* [What to produce]
Beginning at the line that includes "V33I with the", print each remaining line of the data word for word. Output nothing else.

Stored items:

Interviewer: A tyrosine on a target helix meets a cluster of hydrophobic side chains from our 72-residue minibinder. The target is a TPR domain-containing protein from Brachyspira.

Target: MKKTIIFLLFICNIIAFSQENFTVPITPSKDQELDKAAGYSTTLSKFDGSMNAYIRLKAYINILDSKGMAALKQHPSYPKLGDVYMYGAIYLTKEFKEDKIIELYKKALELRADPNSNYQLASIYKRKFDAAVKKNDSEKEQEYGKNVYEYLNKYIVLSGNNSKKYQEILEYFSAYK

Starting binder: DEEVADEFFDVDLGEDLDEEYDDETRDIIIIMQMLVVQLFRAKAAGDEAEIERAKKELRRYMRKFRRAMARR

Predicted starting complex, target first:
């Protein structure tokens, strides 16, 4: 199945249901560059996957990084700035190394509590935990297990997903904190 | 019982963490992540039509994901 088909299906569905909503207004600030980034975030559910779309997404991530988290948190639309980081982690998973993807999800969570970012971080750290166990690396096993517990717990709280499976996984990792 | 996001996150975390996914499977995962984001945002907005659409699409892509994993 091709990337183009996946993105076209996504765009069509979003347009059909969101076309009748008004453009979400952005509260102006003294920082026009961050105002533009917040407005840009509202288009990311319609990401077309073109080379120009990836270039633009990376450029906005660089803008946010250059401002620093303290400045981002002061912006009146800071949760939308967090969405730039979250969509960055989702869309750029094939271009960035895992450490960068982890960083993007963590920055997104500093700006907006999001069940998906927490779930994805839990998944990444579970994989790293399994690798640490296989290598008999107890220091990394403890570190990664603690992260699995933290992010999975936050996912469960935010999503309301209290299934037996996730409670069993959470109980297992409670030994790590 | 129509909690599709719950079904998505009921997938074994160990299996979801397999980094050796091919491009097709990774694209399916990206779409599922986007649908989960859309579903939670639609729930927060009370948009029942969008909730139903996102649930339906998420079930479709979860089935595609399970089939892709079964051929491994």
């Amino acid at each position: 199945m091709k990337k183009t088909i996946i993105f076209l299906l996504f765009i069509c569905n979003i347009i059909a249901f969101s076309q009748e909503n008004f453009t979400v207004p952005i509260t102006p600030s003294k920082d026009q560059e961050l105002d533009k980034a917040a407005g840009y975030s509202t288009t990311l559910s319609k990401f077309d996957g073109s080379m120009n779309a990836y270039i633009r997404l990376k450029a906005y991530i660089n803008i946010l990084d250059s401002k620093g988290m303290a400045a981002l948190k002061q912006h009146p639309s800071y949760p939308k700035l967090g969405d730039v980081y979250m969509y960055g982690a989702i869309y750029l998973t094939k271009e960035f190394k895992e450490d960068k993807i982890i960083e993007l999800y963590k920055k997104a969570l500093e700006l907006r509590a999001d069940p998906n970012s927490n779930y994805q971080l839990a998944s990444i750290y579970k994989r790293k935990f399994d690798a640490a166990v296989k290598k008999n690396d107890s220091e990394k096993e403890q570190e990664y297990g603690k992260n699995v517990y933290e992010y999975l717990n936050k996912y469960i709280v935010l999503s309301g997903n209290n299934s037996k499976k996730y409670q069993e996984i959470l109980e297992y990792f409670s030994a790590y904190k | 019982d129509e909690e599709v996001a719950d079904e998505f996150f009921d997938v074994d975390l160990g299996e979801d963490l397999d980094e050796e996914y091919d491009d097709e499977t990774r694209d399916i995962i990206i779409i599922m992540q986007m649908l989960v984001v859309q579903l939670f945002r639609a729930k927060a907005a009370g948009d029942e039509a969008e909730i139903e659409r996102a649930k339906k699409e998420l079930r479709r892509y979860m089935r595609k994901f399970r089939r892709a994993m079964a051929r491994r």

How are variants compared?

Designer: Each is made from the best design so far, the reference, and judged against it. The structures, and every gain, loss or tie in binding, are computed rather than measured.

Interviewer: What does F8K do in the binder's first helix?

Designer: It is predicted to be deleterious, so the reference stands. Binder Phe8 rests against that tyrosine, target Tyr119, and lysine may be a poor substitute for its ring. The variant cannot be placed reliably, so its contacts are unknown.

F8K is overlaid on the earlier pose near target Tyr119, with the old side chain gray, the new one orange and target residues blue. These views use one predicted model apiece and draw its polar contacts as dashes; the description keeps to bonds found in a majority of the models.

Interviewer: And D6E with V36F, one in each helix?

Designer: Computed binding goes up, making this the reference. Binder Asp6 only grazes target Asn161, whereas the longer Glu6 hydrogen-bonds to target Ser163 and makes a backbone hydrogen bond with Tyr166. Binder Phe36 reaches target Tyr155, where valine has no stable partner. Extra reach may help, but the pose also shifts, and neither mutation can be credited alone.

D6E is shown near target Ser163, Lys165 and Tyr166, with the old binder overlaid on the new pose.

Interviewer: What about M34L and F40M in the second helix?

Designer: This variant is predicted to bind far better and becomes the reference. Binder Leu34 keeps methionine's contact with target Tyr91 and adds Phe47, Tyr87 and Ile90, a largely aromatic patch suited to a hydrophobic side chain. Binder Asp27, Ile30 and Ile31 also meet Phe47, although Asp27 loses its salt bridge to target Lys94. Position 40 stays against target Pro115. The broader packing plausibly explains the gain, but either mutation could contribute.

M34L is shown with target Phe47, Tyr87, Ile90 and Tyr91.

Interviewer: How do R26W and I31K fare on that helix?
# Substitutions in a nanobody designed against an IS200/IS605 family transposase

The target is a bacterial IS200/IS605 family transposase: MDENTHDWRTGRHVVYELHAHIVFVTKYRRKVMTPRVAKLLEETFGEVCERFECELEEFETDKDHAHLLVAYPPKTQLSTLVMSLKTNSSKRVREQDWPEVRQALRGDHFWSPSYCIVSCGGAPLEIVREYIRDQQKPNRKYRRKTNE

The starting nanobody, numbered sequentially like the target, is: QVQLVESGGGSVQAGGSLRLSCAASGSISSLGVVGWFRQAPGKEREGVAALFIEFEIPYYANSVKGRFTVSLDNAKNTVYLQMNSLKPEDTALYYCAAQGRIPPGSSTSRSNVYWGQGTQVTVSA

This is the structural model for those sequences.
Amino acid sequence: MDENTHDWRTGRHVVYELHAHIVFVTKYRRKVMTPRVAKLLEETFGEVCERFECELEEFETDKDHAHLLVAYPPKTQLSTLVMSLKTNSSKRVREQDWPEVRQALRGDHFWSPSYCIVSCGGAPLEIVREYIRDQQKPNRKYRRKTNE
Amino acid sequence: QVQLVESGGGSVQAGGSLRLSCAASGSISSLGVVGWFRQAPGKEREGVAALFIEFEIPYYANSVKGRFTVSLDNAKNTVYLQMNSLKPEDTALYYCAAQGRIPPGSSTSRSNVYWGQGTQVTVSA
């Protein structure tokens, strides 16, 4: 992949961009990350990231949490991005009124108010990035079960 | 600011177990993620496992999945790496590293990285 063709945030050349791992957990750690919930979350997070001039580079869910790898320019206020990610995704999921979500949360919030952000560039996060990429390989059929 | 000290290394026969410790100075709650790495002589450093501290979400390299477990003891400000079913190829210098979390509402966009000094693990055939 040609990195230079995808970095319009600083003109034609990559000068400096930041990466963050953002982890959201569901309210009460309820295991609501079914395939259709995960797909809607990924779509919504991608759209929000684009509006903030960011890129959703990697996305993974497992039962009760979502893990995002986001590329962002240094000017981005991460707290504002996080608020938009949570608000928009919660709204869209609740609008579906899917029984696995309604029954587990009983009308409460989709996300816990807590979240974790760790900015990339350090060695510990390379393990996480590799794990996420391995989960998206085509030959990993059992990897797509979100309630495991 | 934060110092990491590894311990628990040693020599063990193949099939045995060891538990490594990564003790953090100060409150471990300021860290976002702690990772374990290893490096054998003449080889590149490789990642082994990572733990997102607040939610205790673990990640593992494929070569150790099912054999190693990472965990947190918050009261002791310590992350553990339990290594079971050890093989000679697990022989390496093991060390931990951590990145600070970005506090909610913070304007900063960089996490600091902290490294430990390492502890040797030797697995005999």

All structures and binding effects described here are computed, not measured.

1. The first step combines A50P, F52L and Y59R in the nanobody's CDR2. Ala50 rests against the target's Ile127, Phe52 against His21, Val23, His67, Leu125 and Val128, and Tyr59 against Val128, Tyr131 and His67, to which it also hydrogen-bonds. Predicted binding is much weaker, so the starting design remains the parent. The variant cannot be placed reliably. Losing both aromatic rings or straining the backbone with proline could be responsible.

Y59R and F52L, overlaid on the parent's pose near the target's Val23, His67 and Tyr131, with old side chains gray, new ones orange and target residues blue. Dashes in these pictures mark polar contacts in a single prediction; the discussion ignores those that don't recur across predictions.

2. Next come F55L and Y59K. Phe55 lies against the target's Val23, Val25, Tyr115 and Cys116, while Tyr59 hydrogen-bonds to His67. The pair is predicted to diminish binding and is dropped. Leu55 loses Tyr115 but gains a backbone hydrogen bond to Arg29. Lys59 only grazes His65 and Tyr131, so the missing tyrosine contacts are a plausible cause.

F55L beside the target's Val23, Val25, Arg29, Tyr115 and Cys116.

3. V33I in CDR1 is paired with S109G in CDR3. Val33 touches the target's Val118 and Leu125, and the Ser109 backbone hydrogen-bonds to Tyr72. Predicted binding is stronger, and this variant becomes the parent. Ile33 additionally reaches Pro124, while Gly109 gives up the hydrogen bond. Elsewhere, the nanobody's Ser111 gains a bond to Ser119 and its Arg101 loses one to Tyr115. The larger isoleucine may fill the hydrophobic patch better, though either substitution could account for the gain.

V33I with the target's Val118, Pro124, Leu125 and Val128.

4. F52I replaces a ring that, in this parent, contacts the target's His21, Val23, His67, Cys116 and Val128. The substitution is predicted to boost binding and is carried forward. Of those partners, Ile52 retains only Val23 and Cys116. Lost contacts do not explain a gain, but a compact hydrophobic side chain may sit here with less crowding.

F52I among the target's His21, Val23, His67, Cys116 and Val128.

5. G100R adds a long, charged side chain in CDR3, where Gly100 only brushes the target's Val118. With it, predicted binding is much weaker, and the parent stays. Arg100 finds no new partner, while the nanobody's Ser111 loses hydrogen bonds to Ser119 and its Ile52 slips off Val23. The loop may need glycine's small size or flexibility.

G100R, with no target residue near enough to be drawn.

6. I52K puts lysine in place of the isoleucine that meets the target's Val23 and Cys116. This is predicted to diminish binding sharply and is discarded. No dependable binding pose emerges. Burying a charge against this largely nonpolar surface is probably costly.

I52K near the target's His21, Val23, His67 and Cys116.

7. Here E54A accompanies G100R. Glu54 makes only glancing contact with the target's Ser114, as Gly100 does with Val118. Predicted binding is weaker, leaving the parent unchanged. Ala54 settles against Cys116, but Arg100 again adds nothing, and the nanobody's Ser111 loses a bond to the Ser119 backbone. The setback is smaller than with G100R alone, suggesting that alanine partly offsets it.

* [Expected answer]
V33I with the target's Val118, Pro124, Leu125 and Val128.

4. F52I replaces a ring that, in this parent, contacts the target's His21, Val23, His67, Cys116 and Val128. The substitution is predicted to boost binding and is carried forward. Of those partners, Ile52 retains only Val23 and Cys116. Lost contacts do not explain a gain, but a compact hydrophobic side chain may sit here with less crowding.

F52I among the target's His21, Val23, His67, Cys116 and Val128.

5. G100R adds a long, charged side chain in CDR3, where Gly100 only brushes the target's Val118. With it, predicted binding is much weaker, and the parent stays. Arg100 finds no new partner, while the nanobody's Ser111 loses hydrogen bonds to Ser119 and its Ile52 slips off Val23. The loop may need glycine's small size or flexibility.

G100R, with no target residue near enough to be drawn.

6. I52K puts lysine in place of the isoleucine that meets the target's Val23 and Cys116. This is predicted to diminish binding sharply and is discarded. No dependable binding pose emerges. Burying a charge against this largely nonpolar surface is probably costly.

I52K near the target's His21, Val23, His67 and Cys116.

7. Here E54A accompanies G100R. Glu54 makes only glancing contact with the target's Ser114, as Gly100 does with Val118. Predicted binding is weaker, leaving the parent unchanged. Ala54 settles against Cys116, but Arg100 again adds nothing, and the nanobody's Ser111 loses a bond to the Ser119 backbone. The setback is smaller than with G100R alone, suggesting that alanine partly offsets it.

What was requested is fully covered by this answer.